*** Opening Supplied material ***
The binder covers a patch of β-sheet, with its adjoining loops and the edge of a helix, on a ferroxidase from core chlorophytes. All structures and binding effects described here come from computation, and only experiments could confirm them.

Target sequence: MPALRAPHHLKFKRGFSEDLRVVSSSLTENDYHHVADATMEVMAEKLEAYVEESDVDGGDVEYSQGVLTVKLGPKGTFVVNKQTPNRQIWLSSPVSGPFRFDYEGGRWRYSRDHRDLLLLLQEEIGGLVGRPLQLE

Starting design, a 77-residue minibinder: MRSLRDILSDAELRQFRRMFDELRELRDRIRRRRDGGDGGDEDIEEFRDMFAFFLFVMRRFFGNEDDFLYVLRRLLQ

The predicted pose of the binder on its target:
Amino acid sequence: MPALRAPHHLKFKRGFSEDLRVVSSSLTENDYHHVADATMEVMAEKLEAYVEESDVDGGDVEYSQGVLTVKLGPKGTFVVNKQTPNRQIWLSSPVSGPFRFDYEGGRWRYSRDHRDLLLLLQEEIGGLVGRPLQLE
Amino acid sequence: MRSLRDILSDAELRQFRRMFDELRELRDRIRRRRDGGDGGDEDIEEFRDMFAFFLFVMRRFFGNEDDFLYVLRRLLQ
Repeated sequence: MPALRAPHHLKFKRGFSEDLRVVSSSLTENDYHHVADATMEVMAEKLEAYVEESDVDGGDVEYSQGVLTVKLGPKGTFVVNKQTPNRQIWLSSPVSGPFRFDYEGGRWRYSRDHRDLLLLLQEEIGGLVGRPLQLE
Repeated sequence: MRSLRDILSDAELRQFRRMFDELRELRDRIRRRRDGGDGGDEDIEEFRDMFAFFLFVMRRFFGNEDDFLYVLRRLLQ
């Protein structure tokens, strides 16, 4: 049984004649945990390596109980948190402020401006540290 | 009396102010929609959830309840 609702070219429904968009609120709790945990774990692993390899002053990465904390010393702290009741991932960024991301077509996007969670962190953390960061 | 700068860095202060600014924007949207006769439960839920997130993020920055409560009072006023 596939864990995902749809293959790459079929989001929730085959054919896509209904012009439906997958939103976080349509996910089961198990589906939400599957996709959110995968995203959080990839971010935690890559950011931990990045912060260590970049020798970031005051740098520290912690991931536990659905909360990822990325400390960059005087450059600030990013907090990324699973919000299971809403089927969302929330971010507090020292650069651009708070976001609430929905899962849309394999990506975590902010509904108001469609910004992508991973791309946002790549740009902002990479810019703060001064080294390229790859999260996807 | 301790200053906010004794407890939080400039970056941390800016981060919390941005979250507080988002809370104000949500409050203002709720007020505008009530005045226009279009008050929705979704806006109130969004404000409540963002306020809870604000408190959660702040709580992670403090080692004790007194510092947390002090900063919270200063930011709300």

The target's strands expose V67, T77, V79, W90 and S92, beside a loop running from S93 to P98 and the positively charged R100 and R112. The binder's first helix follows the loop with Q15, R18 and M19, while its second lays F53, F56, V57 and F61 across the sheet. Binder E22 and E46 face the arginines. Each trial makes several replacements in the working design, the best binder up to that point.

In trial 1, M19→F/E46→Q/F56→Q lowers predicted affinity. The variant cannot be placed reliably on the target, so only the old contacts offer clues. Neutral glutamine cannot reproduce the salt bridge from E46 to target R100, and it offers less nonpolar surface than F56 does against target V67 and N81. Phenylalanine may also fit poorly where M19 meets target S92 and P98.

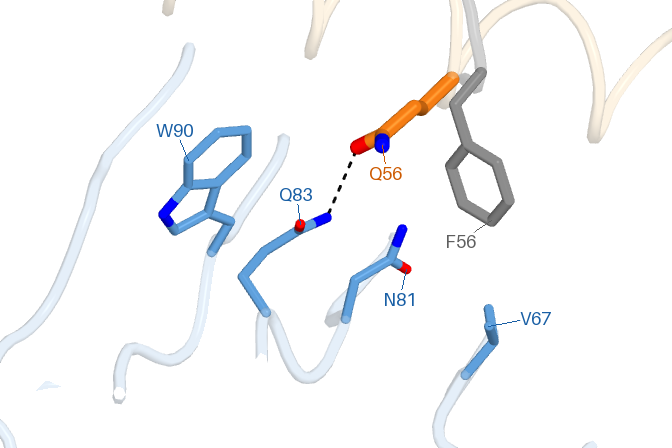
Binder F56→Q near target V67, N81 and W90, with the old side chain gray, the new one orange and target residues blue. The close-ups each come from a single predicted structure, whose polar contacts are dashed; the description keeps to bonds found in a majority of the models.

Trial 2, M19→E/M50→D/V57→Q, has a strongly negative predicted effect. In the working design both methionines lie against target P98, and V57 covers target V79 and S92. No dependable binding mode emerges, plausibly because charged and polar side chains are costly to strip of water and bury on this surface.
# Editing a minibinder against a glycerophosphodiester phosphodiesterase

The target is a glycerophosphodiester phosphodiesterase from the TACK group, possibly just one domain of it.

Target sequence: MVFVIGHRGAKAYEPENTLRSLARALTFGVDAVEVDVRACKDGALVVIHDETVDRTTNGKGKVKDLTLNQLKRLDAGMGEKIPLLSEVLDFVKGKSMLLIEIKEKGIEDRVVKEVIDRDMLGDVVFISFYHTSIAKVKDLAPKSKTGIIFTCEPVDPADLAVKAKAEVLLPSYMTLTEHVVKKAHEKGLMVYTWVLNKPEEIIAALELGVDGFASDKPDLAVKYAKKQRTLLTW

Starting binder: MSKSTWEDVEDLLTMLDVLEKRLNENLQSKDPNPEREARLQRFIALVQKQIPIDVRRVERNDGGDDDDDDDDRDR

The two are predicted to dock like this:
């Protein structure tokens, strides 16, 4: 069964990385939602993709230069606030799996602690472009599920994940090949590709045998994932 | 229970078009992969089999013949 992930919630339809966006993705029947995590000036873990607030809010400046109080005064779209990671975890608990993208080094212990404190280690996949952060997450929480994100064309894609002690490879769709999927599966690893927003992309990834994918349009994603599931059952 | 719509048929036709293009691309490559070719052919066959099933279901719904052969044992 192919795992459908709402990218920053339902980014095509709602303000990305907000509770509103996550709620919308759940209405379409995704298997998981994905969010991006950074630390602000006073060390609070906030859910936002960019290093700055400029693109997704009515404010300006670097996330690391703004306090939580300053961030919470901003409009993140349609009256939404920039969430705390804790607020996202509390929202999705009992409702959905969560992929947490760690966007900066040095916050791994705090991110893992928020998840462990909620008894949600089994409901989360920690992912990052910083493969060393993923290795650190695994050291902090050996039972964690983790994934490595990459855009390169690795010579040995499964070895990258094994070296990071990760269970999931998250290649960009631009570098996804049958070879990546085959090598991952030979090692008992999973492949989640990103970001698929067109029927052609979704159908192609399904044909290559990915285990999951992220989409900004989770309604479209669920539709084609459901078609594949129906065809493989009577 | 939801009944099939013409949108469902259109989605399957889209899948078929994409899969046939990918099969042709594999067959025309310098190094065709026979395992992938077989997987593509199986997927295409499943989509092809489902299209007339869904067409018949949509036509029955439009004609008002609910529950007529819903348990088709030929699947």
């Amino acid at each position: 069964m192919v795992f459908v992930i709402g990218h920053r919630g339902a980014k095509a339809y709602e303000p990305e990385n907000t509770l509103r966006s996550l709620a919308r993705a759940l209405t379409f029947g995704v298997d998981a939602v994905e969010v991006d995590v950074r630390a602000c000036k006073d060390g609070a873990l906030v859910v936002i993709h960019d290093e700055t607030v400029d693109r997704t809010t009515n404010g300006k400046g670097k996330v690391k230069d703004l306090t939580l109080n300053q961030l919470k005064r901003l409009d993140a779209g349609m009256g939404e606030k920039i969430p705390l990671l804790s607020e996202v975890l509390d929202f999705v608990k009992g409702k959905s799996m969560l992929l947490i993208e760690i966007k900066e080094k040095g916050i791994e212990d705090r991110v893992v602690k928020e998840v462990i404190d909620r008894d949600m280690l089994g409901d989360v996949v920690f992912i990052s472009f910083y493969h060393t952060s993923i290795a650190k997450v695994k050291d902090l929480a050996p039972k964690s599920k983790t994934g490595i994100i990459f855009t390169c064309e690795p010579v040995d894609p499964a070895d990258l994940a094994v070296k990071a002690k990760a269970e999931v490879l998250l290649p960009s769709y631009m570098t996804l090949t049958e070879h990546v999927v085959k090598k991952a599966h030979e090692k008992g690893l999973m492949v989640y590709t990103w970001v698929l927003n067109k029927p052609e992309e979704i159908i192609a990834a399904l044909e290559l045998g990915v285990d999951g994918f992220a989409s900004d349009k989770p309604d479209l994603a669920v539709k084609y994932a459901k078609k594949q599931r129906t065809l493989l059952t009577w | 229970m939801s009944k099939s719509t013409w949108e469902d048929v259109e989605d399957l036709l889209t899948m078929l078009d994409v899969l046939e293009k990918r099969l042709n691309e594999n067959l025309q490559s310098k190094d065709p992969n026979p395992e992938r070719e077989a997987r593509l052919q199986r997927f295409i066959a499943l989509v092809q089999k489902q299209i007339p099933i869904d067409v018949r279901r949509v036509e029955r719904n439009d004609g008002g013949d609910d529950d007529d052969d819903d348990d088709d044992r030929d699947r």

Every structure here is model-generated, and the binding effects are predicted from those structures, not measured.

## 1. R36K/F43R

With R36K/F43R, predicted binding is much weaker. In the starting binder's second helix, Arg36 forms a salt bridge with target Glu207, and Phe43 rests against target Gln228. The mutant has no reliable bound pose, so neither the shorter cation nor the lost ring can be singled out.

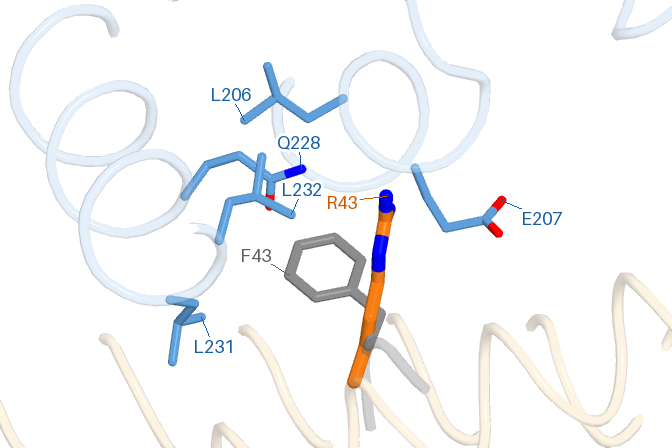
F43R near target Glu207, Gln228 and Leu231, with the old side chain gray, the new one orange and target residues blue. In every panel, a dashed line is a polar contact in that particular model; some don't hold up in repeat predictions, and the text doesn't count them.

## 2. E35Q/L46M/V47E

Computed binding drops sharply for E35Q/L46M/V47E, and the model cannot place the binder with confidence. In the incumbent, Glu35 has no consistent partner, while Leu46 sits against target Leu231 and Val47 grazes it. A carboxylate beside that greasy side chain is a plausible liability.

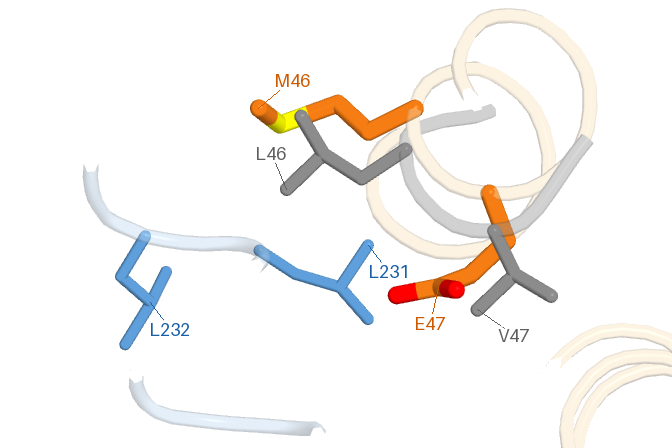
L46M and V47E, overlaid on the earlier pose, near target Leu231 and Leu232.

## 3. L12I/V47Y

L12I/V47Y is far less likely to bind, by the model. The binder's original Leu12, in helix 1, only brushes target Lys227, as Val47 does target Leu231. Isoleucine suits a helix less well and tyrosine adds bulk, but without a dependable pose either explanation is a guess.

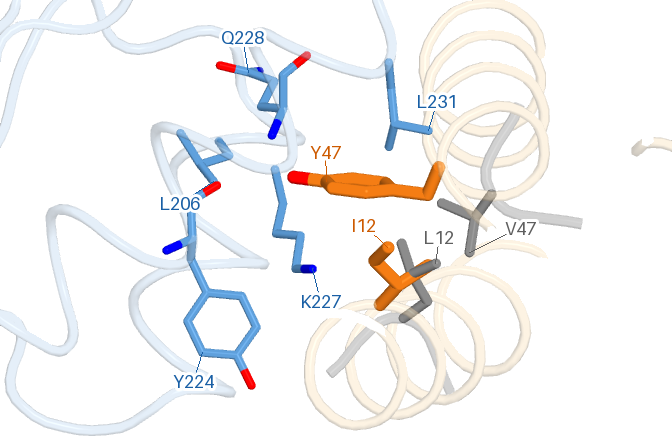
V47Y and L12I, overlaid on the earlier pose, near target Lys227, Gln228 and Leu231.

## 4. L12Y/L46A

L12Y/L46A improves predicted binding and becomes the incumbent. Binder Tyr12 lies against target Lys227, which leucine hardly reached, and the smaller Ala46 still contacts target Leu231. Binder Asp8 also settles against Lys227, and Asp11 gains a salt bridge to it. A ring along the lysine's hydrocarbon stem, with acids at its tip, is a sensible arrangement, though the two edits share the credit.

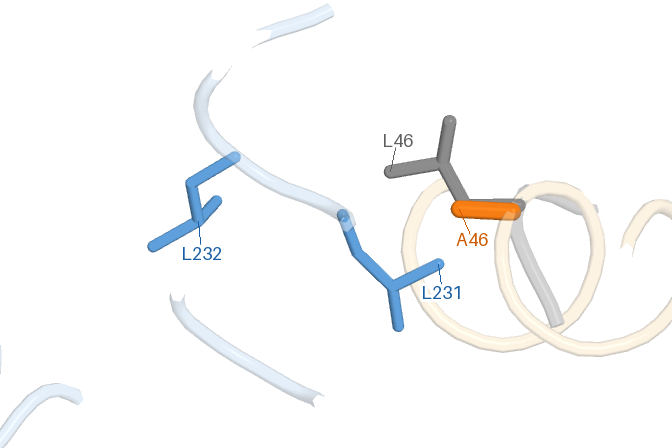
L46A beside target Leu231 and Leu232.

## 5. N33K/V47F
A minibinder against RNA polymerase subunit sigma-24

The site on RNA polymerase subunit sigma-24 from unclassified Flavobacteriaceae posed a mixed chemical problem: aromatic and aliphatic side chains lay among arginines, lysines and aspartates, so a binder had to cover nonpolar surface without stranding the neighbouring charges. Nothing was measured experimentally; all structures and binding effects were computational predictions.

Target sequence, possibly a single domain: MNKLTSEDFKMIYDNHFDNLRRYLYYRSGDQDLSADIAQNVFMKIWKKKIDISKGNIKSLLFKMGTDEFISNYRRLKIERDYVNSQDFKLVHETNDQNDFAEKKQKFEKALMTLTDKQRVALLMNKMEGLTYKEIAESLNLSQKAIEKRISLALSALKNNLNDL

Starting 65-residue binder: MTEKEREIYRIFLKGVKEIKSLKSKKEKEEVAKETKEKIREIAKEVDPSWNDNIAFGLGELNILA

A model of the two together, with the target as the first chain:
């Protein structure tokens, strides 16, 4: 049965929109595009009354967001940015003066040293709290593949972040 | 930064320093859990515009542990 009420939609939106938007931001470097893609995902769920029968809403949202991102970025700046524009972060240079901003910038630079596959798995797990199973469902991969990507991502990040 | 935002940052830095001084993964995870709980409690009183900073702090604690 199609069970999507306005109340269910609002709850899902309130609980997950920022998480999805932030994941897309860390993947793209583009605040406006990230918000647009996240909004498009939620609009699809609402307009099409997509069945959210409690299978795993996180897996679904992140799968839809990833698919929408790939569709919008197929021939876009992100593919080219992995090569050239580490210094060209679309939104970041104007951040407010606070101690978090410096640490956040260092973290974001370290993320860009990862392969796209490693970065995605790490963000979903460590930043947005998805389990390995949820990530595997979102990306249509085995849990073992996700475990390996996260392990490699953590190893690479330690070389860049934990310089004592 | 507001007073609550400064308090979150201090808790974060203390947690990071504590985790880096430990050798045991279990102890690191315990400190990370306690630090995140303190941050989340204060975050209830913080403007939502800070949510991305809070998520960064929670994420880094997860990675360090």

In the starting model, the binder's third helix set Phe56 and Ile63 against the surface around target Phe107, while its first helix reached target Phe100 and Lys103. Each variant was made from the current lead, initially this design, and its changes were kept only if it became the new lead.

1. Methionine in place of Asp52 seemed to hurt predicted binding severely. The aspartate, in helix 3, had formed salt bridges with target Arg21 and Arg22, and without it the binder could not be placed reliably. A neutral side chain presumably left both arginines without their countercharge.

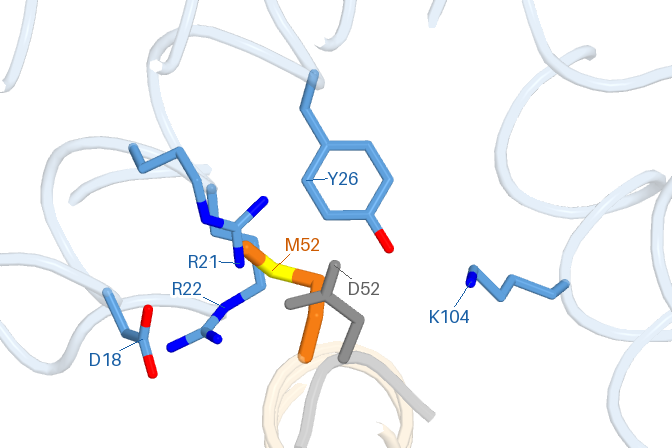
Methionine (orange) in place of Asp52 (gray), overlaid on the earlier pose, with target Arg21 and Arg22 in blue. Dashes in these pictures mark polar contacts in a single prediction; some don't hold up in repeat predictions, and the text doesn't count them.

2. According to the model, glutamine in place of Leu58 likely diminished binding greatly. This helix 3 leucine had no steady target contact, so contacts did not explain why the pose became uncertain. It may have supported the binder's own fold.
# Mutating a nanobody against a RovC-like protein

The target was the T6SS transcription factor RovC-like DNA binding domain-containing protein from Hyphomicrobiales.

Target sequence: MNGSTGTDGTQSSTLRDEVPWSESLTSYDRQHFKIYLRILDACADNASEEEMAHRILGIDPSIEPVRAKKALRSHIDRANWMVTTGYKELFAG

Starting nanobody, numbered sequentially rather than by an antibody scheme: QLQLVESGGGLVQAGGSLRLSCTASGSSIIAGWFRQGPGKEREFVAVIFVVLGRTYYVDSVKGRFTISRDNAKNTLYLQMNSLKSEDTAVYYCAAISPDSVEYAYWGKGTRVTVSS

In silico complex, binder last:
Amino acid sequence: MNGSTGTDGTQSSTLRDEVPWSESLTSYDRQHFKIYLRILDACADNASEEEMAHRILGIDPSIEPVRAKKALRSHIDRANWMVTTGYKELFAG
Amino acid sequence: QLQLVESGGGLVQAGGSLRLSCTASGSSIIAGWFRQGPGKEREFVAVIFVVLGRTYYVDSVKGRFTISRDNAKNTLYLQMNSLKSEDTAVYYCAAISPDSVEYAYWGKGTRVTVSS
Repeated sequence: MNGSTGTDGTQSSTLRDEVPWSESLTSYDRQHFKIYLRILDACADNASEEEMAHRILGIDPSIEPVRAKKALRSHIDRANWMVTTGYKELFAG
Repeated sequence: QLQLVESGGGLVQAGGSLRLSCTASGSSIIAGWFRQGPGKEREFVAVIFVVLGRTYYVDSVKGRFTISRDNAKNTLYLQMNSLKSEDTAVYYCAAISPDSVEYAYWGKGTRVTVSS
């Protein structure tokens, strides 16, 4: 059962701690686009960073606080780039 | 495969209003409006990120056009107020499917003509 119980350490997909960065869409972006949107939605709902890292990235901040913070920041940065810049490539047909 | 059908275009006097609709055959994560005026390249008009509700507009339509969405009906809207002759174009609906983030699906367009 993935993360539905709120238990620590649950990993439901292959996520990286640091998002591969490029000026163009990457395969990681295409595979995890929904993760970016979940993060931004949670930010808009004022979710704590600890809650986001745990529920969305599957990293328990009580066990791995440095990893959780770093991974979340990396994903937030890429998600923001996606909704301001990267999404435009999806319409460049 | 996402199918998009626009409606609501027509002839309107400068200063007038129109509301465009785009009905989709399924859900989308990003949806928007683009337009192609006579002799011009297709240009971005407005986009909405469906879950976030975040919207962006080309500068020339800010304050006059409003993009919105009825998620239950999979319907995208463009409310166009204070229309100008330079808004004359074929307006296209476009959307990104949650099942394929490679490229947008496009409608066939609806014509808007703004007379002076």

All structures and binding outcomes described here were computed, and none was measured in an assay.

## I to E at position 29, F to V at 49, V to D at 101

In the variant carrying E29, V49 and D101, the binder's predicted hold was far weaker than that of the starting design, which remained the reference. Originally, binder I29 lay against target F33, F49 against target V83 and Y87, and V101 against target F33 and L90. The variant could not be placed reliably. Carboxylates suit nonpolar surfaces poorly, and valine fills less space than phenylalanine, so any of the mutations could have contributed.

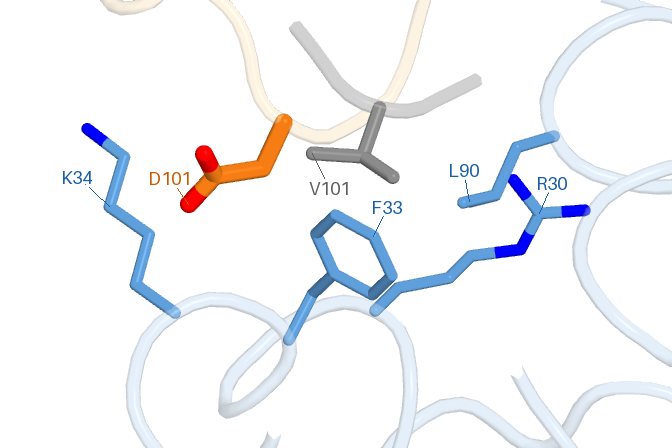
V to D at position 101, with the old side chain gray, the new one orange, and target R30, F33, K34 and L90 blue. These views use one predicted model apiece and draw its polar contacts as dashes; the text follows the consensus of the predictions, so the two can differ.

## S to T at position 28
*** Closing Supplied material ***
### Work task
Write out again, exactly, the lines from the start of the entries up to and including the one with "The predicted pose". Nothing else belongs in the reply.

### Reply to the exercise
The binder covers a patch of β-sheet, with its adjoining loops and the edge of a helix, on a ferroxidase from core chlorophytes. All structures and binding effects described here come from computation, and only experiments could confirm them.

Target sequence: MPALRAPHHLKFKRGFSEDLRVVSSSLTENDYHHVADATMEVMAEKLEAYVEESDVDGGDVEYSQGVLTVKLGPKGTFVVNKQTPNRQIWLSSPVSGPFRFDYEGGRWRYSRDHRDLLLLLQEEIGGLVGRPLQLE

Starting design, a 77-residue minibinder: MRSLRDILSDAELRQFRRMFDELRELRDRIRRRRDGGDGGDEDIEEFRDMFAFFLFVMRRFFGNEDDFLYVLRRLLQ

The predicted pose of the binder on its target:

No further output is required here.